The laughable part is easy. As Steve points out, the amount of actual energy behind these petitions is almost immeasurably small. They are a testament to the fact that the internet can trivialize anything - just type your name and click a button and presto! you've signed a petition. That these signatures require nothing more strenuous than leaving Facebook for a minute or two, and entail absolutely no risk, gives us a pretty good indication as to how likely any actual secessions are.
The numbers involved are also ridiculously small. But the sentiment behind those tiny numbers is interesting. These are people who are essentially expressing a kindergarten view of politics: if I don't get my way, I'm gonna take my ball and go home. It's the same sentiment behind the "Obama is not my President" bumper sticker, rendered ironic when occasionally paired with an "America: Love It Or Leave It" sticker on the same car.
Now, normally I'm very sympathetic to secessionist movements. I cheer when the East Timorese, or the South Sudanese, or the Kosovar Albanians, finally get to have their own country which they have fought long and hard for. I think that, for all the trouble it's caused, Woodrow Wilson was onto something with his call for national self-determination. People should be governed by folks within their own tribe or clan or nation, not by foreigners - if for no other reason than the foreigners will always be distrusted, which leads to lousy government (was there ever good colonial rule?)

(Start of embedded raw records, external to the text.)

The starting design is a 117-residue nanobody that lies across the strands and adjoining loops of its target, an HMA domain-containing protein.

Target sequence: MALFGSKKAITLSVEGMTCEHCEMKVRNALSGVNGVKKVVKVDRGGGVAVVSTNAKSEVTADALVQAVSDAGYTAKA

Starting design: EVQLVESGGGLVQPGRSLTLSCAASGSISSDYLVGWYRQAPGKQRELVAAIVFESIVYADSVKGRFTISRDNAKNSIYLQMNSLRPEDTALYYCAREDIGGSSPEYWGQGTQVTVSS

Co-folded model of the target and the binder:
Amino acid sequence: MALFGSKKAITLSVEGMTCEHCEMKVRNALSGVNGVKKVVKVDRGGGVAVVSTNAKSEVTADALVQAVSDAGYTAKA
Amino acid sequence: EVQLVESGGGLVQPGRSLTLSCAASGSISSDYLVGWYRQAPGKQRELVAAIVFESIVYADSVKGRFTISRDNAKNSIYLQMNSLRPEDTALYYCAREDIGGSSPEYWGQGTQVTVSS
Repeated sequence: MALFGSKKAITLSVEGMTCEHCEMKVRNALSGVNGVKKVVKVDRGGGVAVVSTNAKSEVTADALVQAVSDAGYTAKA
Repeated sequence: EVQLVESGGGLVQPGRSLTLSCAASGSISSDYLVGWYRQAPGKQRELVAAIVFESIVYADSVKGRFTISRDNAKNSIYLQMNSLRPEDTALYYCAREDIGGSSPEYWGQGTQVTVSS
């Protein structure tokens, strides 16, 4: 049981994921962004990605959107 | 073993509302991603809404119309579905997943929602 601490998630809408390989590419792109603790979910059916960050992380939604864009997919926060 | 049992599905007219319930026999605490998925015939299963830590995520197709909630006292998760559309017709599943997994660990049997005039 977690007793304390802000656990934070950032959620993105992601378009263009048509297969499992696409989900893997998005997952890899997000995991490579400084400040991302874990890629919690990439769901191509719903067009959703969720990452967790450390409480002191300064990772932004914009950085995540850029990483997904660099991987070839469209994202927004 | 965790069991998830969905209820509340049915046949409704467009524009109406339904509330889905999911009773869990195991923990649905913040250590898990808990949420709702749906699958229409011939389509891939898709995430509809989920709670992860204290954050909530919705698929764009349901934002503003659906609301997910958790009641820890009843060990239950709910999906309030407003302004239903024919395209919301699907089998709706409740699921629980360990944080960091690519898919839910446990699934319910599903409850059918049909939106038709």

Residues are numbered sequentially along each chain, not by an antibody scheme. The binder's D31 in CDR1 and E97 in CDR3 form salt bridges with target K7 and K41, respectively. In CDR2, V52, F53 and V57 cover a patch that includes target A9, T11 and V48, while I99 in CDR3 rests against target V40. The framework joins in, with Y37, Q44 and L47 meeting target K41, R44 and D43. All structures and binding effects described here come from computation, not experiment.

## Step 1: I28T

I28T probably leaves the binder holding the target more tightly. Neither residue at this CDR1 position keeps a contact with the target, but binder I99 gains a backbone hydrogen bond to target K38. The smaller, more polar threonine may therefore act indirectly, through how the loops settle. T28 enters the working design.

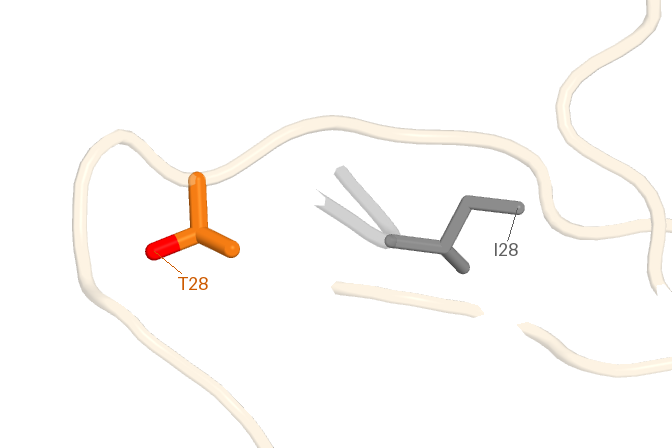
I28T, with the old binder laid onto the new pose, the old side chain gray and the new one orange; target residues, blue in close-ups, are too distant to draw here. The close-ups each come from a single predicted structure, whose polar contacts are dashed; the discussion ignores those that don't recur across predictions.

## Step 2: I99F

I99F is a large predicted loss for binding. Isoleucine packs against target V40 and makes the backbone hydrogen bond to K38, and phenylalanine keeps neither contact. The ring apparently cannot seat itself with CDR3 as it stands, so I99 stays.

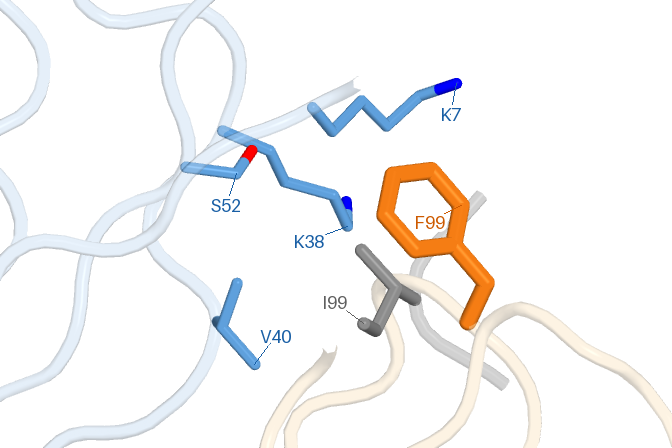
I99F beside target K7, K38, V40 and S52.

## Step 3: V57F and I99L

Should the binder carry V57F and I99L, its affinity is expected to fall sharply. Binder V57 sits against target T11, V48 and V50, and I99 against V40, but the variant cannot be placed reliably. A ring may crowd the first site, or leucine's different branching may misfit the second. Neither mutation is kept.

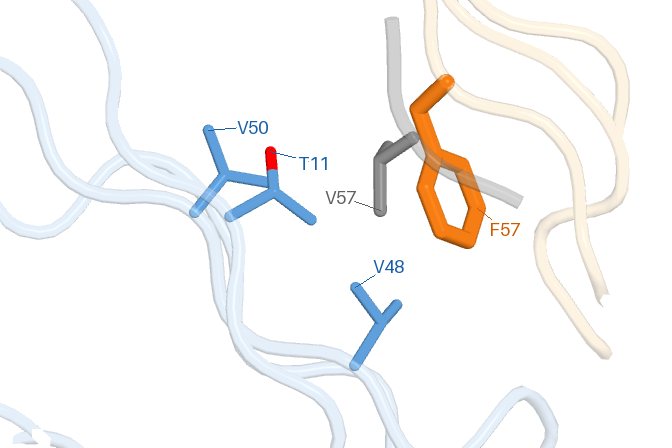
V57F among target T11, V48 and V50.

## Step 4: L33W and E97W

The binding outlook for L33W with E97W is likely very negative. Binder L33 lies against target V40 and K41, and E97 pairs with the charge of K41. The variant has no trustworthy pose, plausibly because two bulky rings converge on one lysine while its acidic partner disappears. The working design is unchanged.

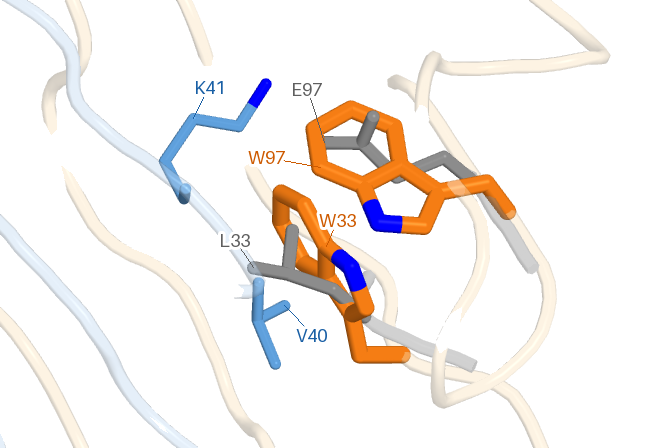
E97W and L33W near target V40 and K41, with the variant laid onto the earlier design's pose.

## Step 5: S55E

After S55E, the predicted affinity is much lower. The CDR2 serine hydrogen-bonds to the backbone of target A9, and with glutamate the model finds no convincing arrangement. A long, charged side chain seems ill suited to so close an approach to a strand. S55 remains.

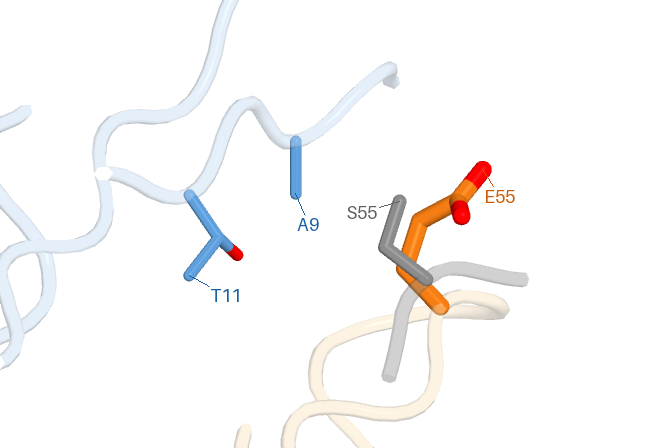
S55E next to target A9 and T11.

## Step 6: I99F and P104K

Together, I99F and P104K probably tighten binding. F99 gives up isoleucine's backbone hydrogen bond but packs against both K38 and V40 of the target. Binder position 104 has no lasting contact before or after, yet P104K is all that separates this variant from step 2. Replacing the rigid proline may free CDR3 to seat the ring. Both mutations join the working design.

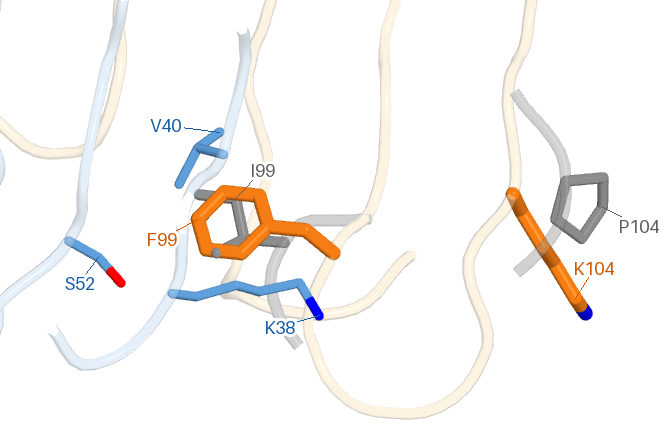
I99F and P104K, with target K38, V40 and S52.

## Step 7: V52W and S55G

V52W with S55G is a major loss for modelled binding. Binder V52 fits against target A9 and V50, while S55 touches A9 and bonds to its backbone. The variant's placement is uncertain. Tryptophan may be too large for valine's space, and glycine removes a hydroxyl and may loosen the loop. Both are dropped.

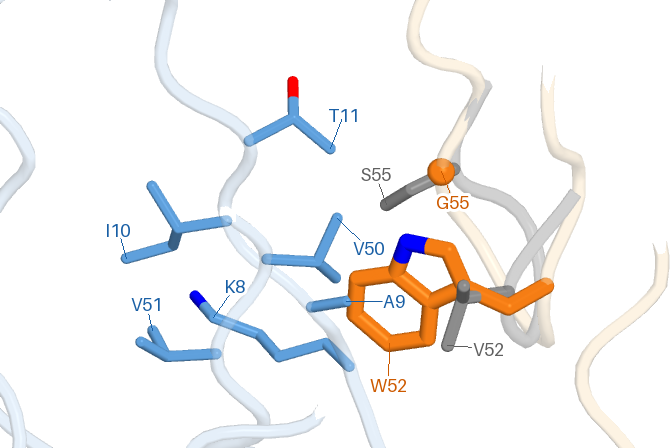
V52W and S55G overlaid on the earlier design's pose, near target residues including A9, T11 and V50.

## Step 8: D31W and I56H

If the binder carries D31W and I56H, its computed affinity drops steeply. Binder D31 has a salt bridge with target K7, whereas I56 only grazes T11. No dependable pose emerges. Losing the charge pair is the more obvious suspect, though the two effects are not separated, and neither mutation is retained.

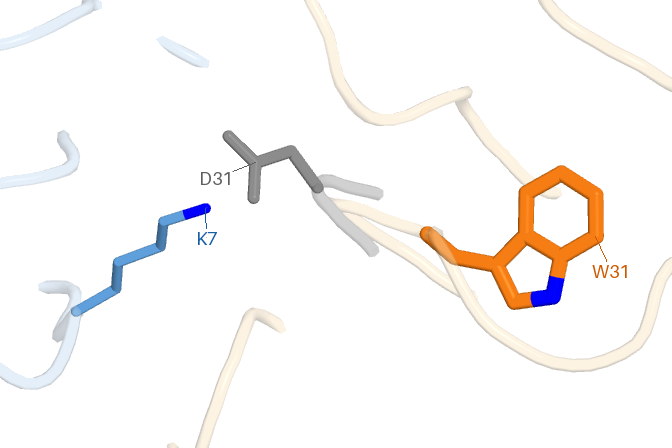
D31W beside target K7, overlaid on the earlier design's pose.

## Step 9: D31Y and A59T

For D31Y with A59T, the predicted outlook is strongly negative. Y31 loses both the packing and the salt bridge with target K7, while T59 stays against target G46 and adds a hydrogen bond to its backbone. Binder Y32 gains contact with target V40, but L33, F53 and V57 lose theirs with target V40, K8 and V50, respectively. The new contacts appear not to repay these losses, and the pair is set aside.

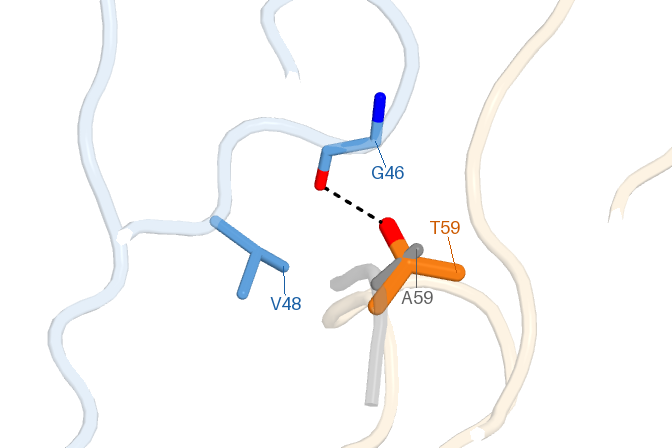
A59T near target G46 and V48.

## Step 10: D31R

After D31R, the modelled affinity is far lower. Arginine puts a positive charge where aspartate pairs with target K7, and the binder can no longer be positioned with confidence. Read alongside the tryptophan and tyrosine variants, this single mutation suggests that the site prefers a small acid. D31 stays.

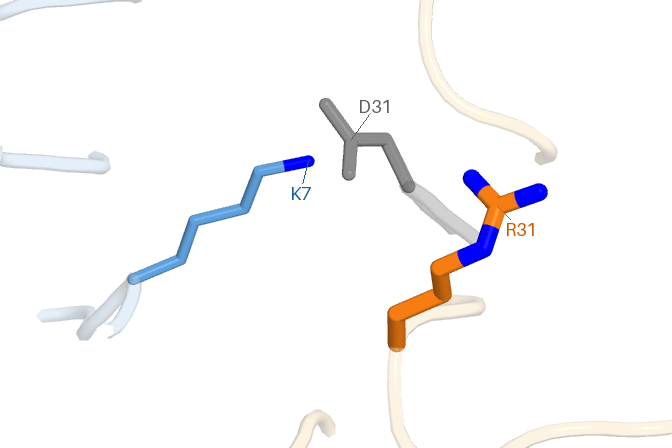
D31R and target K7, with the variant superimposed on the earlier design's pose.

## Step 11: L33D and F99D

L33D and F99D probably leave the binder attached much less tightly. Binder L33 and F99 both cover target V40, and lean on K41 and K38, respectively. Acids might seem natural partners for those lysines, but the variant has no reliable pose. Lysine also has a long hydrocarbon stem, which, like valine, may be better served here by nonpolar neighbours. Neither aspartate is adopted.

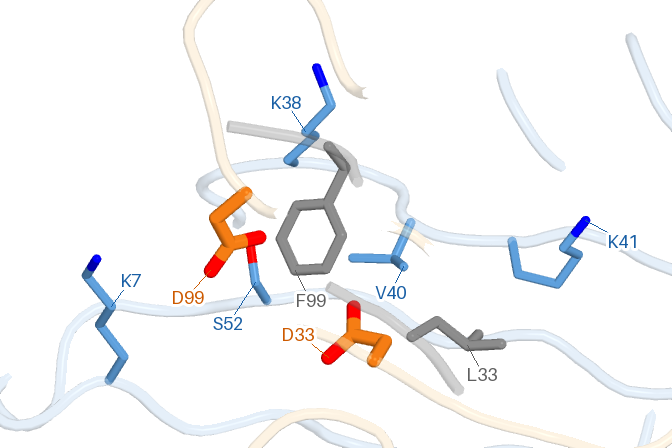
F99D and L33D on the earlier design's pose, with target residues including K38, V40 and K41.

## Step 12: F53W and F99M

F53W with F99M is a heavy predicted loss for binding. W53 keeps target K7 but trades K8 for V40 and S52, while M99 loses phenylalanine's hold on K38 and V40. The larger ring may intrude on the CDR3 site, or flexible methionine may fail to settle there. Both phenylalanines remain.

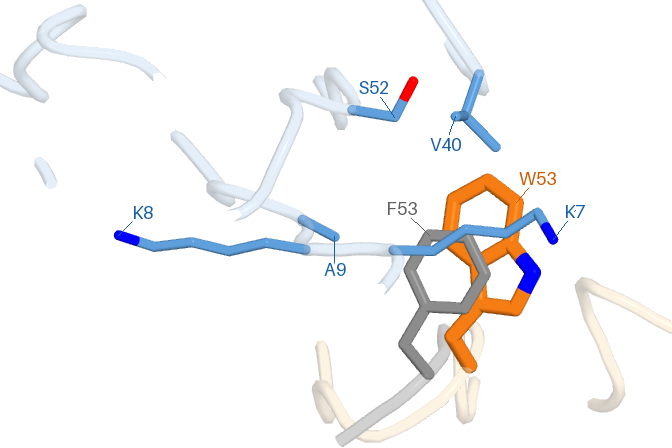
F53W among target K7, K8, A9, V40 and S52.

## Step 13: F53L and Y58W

But the folks signing these online secessionist petitions have a problem. They don't have a nation or a tribe on which to base a real polity. They are no different from the rest of us - they speak the same language, wear the same clothes, attend the same range of churches, eat the same foods. Their history is our history. There's no nation here - just a bunch of whiny, pissed-off people who lost an election.
And this is where there's a kernel of a dangerous idea floating around inside this otherwise-silly sewage. The problem is not that we are in danger of breaking up into separate nations - we have too much in common and no enough to base genuinely separate identities on. The problem is that these petitions represent an attack on the core of pluralistic politics in a democracy.
Under pluralism, you win some and you lose some. If your response to losing is to either escalate or leave, the system isn't going to last very long - pretty soon we'll have a million different tiny little municipalities, each populated by four or five people who agree with each other. Worse, you'll get a "winner-take-all" politics where the only response to losing is to escalate the fight.
In the real world, grown-ups learn how to work out their differences and get things done through a combination of compromise, accommodation, ongoing dialogue, and occasionally just tolerating each other's existence. Sometimes there are vociferous arguments, and sometimes people lose those arguments. Sometimes they even change their minds.
A part of me would love to let these little pockets go. Like the Montana Freemen, let them set up their own independent Peoplelikeusistans. Put up customs checkpoints at the borders, make them produce passports to get in to our country, and negotiate trade agreements that include tariffs and taxes on cross-border trade. Also, make sure that they take their share of the national debt with them. That's likely to be a short-lived experiment. In the meantime, the rest of us will get on with trying to build a country together.